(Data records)
::::::

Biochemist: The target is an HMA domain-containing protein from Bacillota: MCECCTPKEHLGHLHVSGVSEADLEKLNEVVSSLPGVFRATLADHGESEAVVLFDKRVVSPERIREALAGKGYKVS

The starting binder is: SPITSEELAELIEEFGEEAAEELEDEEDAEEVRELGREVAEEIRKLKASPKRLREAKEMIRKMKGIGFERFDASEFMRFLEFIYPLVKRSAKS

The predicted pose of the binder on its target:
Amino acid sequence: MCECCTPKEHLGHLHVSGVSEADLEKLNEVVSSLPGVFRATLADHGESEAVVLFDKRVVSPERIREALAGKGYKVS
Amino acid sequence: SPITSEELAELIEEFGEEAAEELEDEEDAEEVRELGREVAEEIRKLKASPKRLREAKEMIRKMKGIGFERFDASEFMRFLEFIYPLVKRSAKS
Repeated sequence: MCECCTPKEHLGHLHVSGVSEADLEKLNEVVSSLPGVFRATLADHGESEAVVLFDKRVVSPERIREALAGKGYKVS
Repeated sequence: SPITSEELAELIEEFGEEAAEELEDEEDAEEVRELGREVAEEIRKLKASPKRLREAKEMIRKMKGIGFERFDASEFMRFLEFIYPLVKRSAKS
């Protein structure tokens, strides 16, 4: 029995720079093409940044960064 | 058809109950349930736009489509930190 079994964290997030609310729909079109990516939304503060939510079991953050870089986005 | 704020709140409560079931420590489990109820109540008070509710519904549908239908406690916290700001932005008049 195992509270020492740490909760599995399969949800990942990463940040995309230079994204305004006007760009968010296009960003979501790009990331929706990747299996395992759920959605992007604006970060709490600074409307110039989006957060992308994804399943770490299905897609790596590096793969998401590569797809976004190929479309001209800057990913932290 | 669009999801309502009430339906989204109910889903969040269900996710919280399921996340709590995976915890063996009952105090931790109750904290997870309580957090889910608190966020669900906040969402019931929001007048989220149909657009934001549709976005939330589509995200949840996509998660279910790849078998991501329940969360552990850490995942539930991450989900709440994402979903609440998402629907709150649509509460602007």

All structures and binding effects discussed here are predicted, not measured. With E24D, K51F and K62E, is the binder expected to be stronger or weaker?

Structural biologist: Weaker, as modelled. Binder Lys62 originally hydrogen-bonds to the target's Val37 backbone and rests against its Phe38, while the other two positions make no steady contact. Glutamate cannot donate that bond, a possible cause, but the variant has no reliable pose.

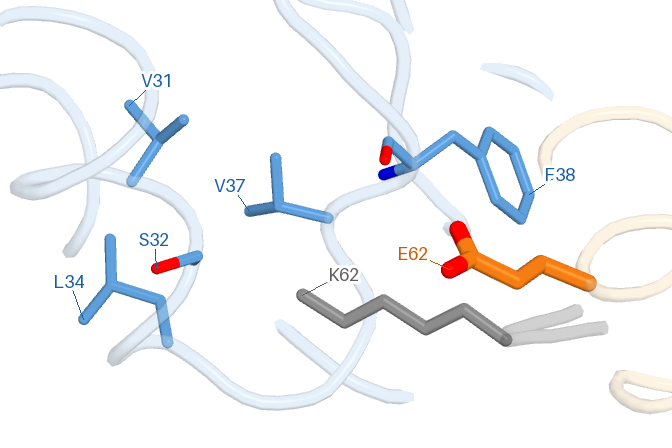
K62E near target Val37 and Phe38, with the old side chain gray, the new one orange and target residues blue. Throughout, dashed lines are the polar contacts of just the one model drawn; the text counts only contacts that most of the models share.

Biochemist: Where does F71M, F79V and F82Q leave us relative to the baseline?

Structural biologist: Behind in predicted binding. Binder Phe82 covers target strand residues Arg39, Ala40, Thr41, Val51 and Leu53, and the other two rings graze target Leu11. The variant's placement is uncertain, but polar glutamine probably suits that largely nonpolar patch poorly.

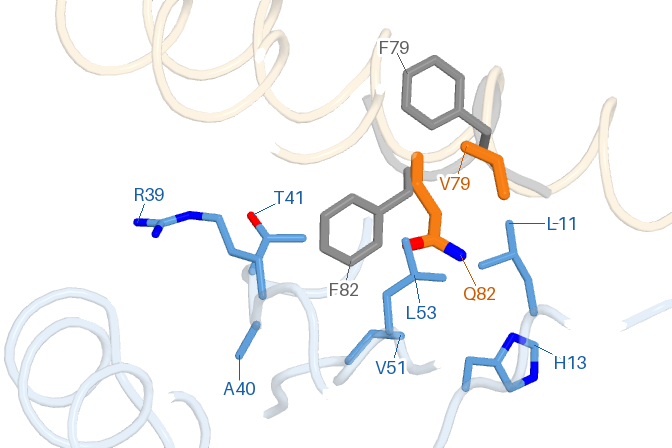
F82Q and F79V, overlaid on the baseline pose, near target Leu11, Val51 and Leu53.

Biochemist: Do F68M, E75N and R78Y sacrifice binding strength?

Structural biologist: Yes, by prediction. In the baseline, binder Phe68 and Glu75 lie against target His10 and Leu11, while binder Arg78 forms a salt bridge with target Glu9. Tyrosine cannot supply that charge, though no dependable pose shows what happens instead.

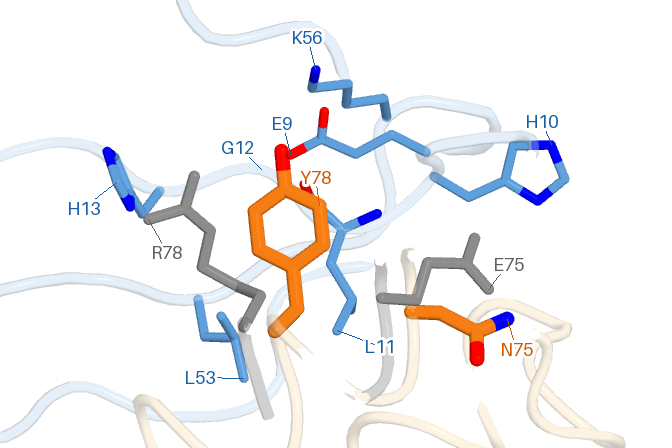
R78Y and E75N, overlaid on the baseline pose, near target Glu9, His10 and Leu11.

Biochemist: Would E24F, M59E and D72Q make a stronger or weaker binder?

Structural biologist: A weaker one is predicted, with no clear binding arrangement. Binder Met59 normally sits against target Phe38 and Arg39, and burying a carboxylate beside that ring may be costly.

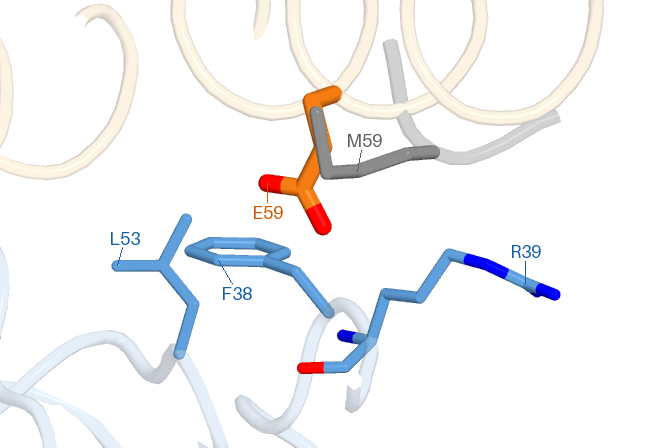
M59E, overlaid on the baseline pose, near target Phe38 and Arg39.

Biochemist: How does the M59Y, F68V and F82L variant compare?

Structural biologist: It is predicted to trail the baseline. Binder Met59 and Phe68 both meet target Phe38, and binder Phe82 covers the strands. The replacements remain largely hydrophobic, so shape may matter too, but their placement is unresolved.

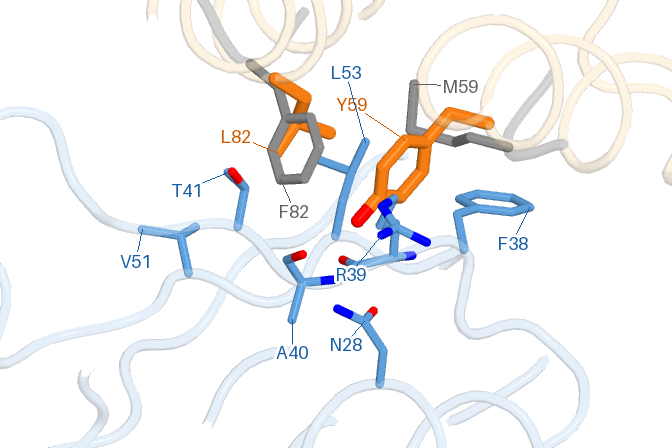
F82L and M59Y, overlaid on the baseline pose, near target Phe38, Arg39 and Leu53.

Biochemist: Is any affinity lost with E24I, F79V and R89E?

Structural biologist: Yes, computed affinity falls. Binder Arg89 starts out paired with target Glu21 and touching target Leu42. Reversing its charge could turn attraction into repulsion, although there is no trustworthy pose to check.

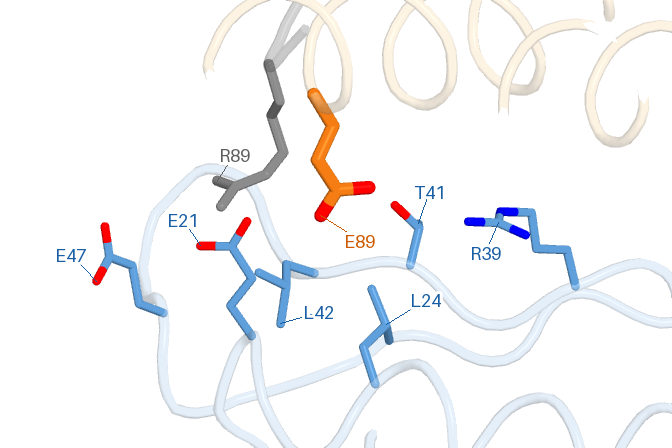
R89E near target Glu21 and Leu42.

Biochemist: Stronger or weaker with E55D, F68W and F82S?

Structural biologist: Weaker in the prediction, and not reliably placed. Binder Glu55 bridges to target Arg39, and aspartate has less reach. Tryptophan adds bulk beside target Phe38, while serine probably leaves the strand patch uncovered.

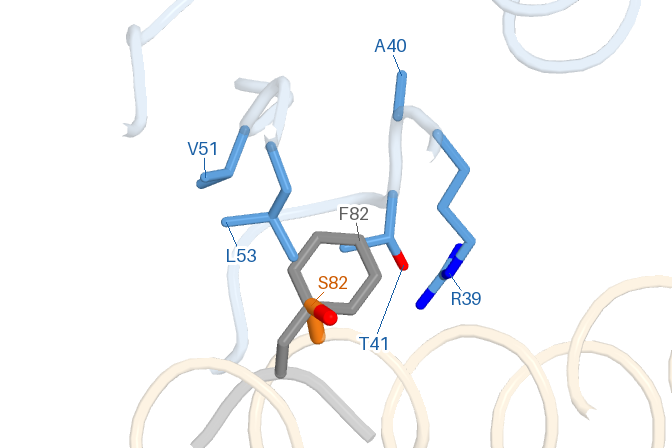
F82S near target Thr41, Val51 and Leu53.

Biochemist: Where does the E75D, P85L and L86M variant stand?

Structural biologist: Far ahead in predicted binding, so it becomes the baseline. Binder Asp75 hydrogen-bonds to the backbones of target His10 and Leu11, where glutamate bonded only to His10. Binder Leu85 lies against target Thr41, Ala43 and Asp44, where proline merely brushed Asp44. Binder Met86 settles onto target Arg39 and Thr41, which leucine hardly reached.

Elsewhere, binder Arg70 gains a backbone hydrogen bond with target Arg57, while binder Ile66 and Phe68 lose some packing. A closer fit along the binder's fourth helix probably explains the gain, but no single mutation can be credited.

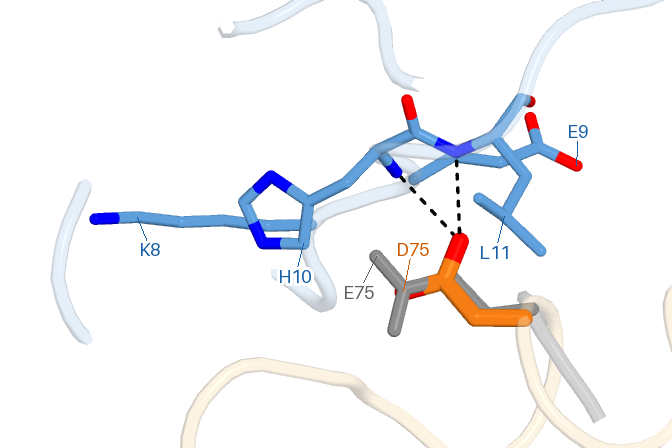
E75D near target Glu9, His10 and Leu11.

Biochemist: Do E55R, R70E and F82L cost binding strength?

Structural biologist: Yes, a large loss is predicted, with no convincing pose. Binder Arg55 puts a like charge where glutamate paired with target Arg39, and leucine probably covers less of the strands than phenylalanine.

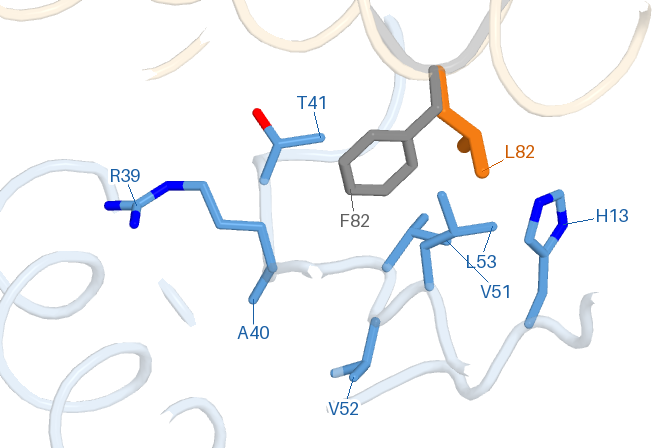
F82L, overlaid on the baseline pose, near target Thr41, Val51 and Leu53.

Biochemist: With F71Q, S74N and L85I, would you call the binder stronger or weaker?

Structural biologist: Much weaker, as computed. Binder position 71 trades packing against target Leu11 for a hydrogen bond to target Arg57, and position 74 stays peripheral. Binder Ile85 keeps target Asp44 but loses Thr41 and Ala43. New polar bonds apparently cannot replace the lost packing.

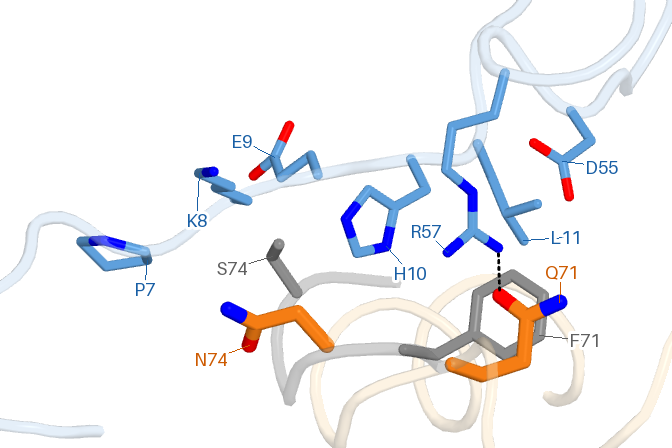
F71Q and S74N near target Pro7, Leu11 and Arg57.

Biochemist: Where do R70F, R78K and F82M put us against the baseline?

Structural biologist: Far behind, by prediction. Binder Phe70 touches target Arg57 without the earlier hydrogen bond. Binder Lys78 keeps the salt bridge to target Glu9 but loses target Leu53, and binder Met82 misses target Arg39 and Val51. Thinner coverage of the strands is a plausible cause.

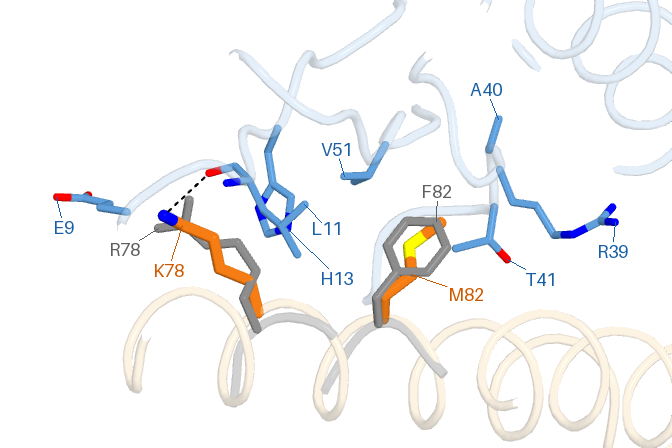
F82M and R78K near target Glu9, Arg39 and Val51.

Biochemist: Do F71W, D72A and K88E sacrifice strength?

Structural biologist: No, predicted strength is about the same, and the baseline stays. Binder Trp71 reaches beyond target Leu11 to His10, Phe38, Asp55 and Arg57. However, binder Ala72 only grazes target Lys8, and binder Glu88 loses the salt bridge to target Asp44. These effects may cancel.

::::::

Brief: In the entries above, find each line with "does" and list it.

Solution to the problem:
Biochemist: Where does F71M, F79V and F82Q leave us relative to the baseline?
Biochemist: How does the M59Y, F68V and F82L variant compare?
Biochemist: Where does the E75D, P85L and L86M variant stand?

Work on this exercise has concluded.